#### PROBLEM TO SOLVE:
Your answer must be an exact copy of the entries below, with no pictures in it.
══ DATA FOR ANALYSIS
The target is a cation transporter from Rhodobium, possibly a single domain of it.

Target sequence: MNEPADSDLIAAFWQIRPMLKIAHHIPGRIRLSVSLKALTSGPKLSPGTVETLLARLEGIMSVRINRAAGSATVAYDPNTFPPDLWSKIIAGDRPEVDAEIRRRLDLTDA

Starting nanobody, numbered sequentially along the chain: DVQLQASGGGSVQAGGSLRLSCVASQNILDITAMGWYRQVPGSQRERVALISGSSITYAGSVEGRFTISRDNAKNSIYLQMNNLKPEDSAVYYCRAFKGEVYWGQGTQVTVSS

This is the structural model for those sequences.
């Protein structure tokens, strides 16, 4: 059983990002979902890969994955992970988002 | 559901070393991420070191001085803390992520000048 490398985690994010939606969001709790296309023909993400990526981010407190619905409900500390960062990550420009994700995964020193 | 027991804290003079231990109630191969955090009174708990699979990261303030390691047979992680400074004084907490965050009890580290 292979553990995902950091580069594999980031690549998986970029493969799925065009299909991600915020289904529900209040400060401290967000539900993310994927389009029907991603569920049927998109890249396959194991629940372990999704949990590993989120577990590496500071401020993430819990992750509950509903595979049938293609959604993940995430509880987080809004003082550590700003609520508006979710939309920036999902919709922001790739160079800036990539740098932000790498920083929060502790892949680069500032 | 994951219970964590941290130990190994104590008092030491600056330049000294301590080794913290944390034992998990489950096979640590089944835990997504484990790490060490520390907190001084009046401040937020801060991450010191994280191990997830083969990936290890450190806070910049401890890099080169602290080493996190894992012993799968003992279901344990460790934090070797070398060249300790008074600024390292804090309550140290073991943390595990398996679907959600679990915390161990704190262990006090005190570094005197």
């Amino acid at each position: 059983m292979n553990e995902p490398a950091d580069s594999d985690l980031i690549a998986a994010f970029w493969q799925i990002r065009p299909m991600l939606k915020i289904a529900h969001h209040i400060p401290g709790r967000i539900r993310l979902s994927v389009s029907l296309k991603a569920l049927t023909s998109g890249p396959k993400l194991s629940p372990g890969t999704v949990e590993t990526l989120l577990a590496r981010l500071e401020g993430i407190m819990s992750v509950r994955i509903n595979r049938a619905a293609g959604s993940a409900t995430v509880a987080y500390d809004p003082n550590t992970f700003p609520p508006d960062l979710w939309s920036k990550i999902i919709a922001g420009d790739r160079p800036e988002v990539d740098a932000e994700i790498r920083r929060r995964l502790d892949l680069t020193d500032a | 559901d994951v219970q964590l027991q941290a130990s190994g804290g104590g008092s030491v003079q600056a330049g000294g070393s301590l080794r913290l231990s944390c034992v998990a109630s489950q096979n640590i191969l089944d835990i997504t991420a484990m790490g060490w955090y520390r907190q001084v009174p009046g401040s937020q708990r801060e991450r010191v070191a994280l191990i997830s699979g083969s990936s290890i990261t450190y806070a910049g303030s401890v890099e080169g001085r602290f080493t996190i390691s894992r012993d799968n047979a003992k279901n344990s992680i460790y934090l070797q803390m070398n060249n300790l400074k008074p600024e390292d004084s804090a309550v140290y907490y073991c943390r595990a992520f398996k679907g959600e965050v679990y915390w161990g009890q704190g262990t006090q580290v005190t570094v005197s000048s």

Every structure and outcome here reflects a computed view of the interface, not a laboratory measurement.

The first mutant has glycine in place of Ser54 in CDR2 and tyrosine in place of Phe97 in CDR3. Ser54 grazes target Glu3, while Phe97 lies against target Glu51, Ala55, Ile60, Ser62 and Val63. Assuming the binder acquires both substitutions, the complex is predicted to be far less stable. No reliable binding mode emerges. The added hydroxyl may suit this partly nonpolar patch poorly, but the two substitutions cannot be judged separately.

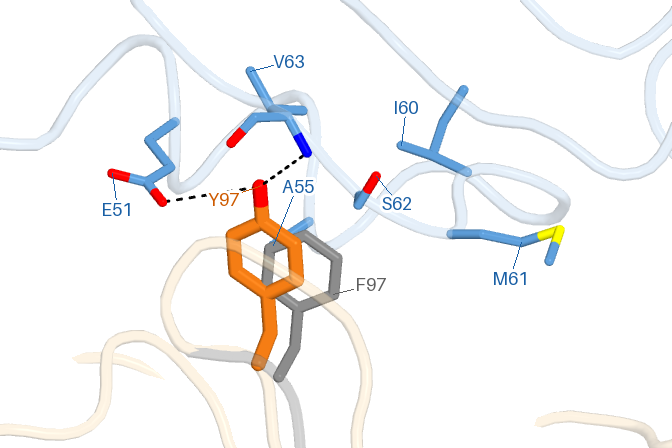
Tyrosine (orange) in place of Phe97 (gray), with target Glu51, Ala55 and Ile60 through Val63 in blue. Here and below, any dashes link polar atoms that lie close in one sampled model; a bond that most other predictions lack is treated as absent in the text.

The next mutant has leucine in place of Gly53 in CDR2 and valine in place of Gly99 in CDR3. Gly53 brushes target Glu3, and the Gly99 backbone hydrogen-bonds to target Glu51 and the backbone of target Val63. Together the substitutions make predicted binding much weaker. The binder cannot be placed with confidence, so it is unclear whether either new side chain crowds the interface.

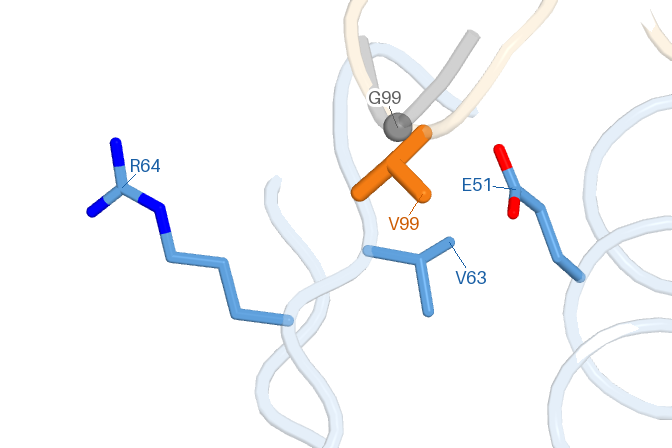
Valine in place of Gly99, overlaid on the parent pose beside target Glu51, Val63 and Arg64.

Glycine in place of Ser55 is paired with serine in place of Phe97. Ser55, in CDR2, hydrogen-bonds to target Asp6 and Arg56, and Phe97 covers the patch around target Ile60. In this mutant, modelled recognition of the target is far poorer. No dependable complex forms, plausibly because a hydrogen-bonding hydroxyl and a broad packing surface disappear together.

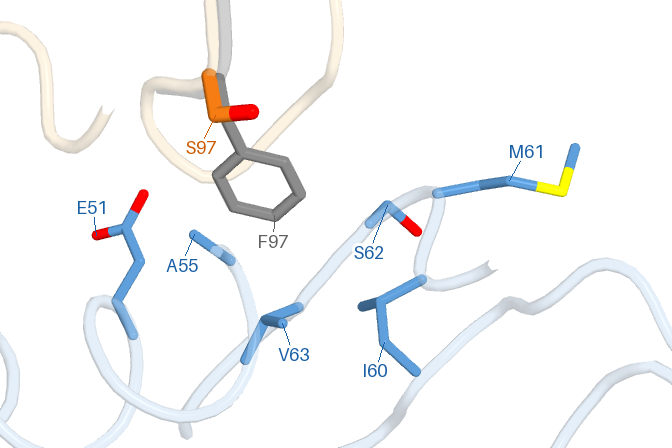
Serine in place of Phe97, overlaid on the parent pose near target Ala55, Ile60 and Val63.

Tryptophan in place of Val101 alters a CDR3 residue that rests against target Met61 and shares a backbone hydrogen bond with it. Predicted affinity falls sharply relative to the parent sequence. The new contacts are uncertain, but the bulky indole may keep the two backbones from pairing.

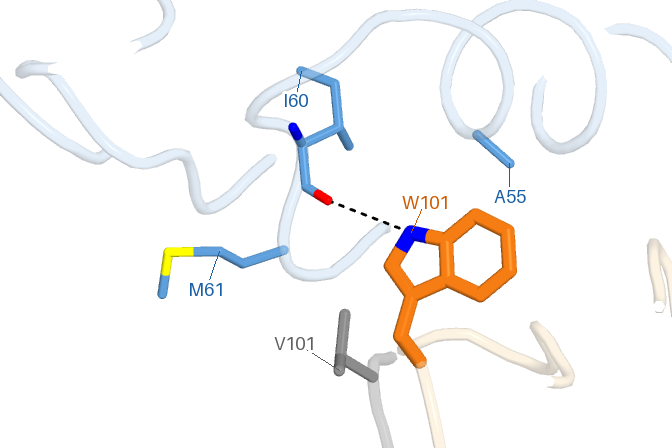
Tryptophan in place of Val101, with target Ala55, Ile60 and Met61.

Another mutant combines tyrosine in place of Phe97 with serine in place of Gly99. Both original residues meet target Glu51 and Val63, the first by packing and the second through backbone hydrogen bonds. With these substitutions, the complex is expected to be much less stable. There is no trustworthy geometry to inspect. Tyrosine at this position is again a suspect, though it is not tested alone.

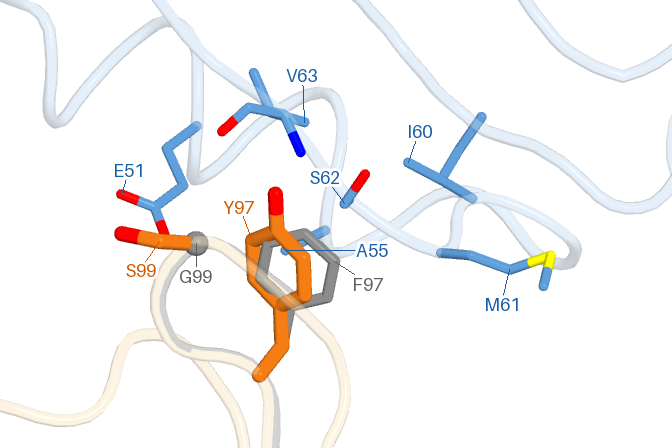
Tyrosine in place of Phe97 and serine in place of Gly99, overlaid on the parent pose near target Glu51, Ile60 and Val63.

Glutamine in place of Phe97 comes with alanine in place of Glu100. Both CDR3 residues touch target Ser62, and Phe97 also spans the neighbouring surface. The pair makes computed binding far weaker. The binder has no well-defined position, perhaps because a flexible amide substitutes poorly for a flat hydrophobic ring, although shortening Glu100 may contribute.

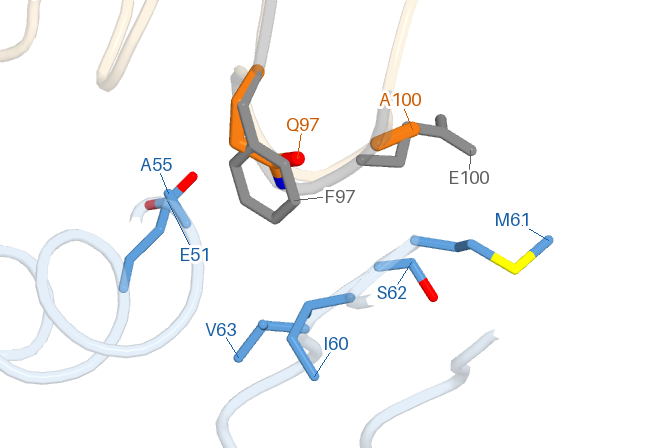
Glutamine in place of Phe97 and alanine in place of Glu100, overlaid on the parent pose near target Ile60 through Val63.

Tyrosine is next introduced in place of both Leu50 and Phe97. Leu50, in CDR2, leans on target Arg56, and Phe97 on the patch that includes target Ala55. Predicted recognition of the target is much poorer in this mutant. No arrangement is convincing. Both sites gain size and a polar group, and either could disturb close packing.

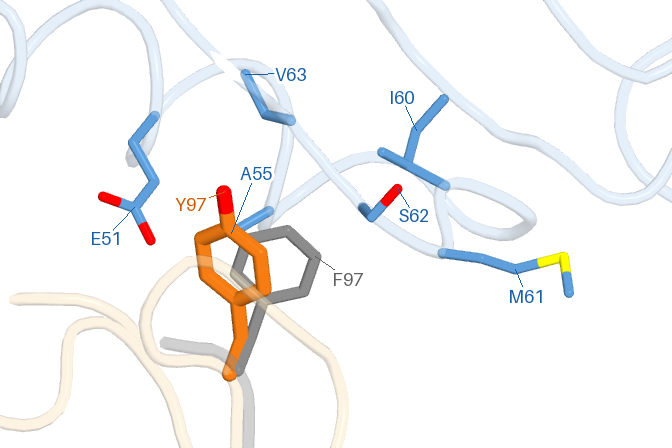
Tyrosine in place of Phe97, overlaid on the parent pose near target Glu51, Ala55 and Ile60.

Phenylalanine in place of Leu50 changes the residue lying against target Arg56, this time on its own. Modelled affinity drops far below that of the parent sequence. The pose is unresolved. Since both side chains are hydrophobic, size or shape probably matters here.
════
#### RESPONSE AREA:
The target is a cation transporter from Rhodobium, possibly a single domain of it.

Target sequence: MNEPADSDLIAAFWQIRPMLKIAHHIPGRIRLSVSLKALTSGPKLSPGTVETLLARLEGIMSVRINRAAGSATVAYDPNTFPPDLWSKIIAGDRPEVDAEIRRRLDLTDA

Starting nanobody, numbered sequentially along the chain: DVQLQASGGGSVQAGGSLRLSCVASQNILDITAMGWYRQVPGSQRERVALISGSSITYAGSVEGRFTISRDNAKNSIYLQMNNLKPEDSAVYYCRAFKGEVYWGQGTQVTVSS

This is the structural model for those sequences.
């Protein structure tokens, strides 16, 4: 059983990002979902890969994955992970988002 | 559901070393991420070191001085803390992520000048 490398985690994010939606969001709790296309023909993400990526981010407190619905409900500390960062990550420009994700995964020193 | 027991804290003079231990109630191969955090009174708990699979990261303030390691047979992680400074004084907490965050009890580290 292979553990995902950091580069594999980031690549998986970029493969799925065009299909991600915020289904529900209040400060401290967000539900993310994927389009029907991603569920049927998109890249396959194991629940372990999704949990590993989120577990590496500071401020993430819990992750509950509903595979049938293609959604993940995430509880987080809004003082550590700003609520508006979710939309920036999902919709922001790739160079800036990539740098932000790498920083929060502790892949680069500032 | 994951219970964590941290130990190994104590008092030491600056330049000294301590080794913290944390034992998990489950096979640590089944835990997504484990790490060490520390907190001084009046401040937020801060991450010191994280191990997830083969990936290890450190806070910049401890890099080169602290080493996190894992012993799968003992279901344990460790934090070797070398060249300790008074600024390292804090309550140290073991943390595990398996679907959600679990915390161990704190262990006090005190570094005197």
């Amino acid at each position: 059983m292979n553990e995902p490398a950091d580069s594999d985690l980031i690549a998986a994010f970029w493969q799925i990002r065009p299909m991600l939606k915020i289904a529900h969001h209040i400060p401290g709790r967000i539900r993310l979902s994927v389009s029907l296309k991603a569920l049927t023909s998109g890249p396959k993400l194991s629940p372990g890969t999704v949990e590993t990526l989120l577990a590496r981010l500071e401020g993430i407190m819990s992750v509950r994955i509903n595979r049938a619905a293609g959604s993940a409900t995430v509880a987080y500390d809004p003082n550590t992970f700003p609520p508006d960062l979710w939309s920036k990550i999902i919709a922001g420009d790739r160079p800036e988002v990539d740098a932000e994700i790498r920083r929060r995964l502790d892949l680069t020193d500032a | 559901d994951v219970q964590l027991q941290a130990s190994g804290g104590g008092s030491v003079q600056a330049g000294g070393s301590l080794r913290l231990s944390c034992v998990a109630s489950q096979n640590i191969l089944d835990i997504t991420a484990m790490g060490w955090y520390r907190q001084v009174p009046g401040s937020q708990r801060e991450r010191v070191a994280l191990i997830s699979g083969s990936s290890i990261t450190y806070a910049g303030s401890v890099e080169g001085r602290f080493t996190i390691s894992r012993d799968n047979a003992k279901n344990s992680i460790y934090l070797q803390m070398n060249n300790l400074k008074p600024e390292d004084s804090a309550v140290y907490y073991c943390r595990a992520f398996k679907g959600e965050v679990y915390w161990g009890q704190g262990t006090q580290v005190t570094v005197s000048s």

Every structure and outcome here reflects a computed view of the interface, not a laboratory measurement.

The first mutant has glycine in place of Ser54 in CDR2 and tyrosine in place of Phe97 in CDR3. Ser54 grazes target Glu3, while Phe97 lies against target Glu51, Ala55, Ile60, Ser62 and Val63. Assuming the binder acquires both substitutions, the complex is predicted to be far less stable. No reliable binding mode emerges. The added hydroxyl may suit this partly nonpolar patch poorly, but the two substitutions cannot be judged separately.

Tyrosine (orange) in place of Phe97 (gray), with target Glu51, Ala55 and Ile60 through Val63 in blue. Here and below, any dashes link polar atoms that lie close in one sampled model; a bond that most other predictions lack is treated as absent in the text.

The next mutant has leucine in place of Gly53 in CDR2 and valine in place of Gly99 in CDR3. Gly53 brushes target Glu3, and the Gly99 backbone hydrogen-bonds to target Glu51 and the backbone of target Val63. Together the substitutions make predicted binding much weaker. The binder cannot be placed with confidence, so it is unclear whether either new side chain crowds the interface.

Valine in place of Gly99, overlaid on the parent pose beside target Glu51, Val63 and Arg64.

Glycine in place of Ser55 is paired with serine in place of Phe97. Ser55, in CDR2, hydrogen-bonds to target Asp6 and Arg56, and Phe97 covers the patch around target Ile60. In this mutant, modelled recognition of the target is far poorer. No dependable complex forms, plausibly because a hydrogen-bonding hydroxyl and a broad packing surface disappear together.

Serine in place of Phe97, overlaid on the parent pose near target Ala55, Ile60 and Val63.

Tryptophan in place of Val101 alters a CDR3 residue that rests against target Met61 and shares a backbone hydrogen bond with it. Predicted affinity falls sharply relative to the parent sequence. The new contacts are uncertain, but the bulky indole may keep the two backbones from pairing.

Tryptophan in place of Val101, with target Ala55, Ile60 and Met61.

Another mutant combines tyrosine in place of Phe97 with serine in place of Gly99. Both original residues meet target Glu51 and Val63, the first by packing and the second through backbone hydrogen bonds. With these substitutions, the complex is expected to be much less stable. There is no trustworthy geometry to inspect. Tyrosine at this position is again a suspect, though it is not tested alone.

Tyrosine in place of Phe97 and serine in place of Gly99, overlaid on the parent pose near target Glu51, Ile60 and Val63.

Glutamine in place of Phe97 comes with alanine in place of Glu100. Both CDR3 residues touch target Ser62, and Phe97 also spans the neighbouring surface. The pair makes computed binding far weaker. The binder has no well-defined position, perhaps because a flexible amide substitutes poorly for a flat hydrophobic ring, although shortening Glu100 may contribute.

Glutamine in place of Phe97 and alanine in place of Glu100, overlaid on the parent pose near target Ile60 through Val63.

Tyrosine is next introduced in place of both Leu50 and Phe97. Leu50, in CDR2, leans on target Arg56, and Phe97 on the patch that includes target Ala55. Predicted recognition of the target is much poorer in this mutant. No arrangement is convincing. Both sites gain size and a polar group, and either could disturb close packing.

Tyrosine in place of Phe97, overlaid on the parent pose near target Glu51, Ala55 and Ile60.

Phenylalanine in place of Leu50 changes the residue lying against target Arg56, this time on its own. Modelled affinity drops far below that of the parent sequence. The pose is unresolved. Since both side chains are hydrophobic, size or shape probably matters here.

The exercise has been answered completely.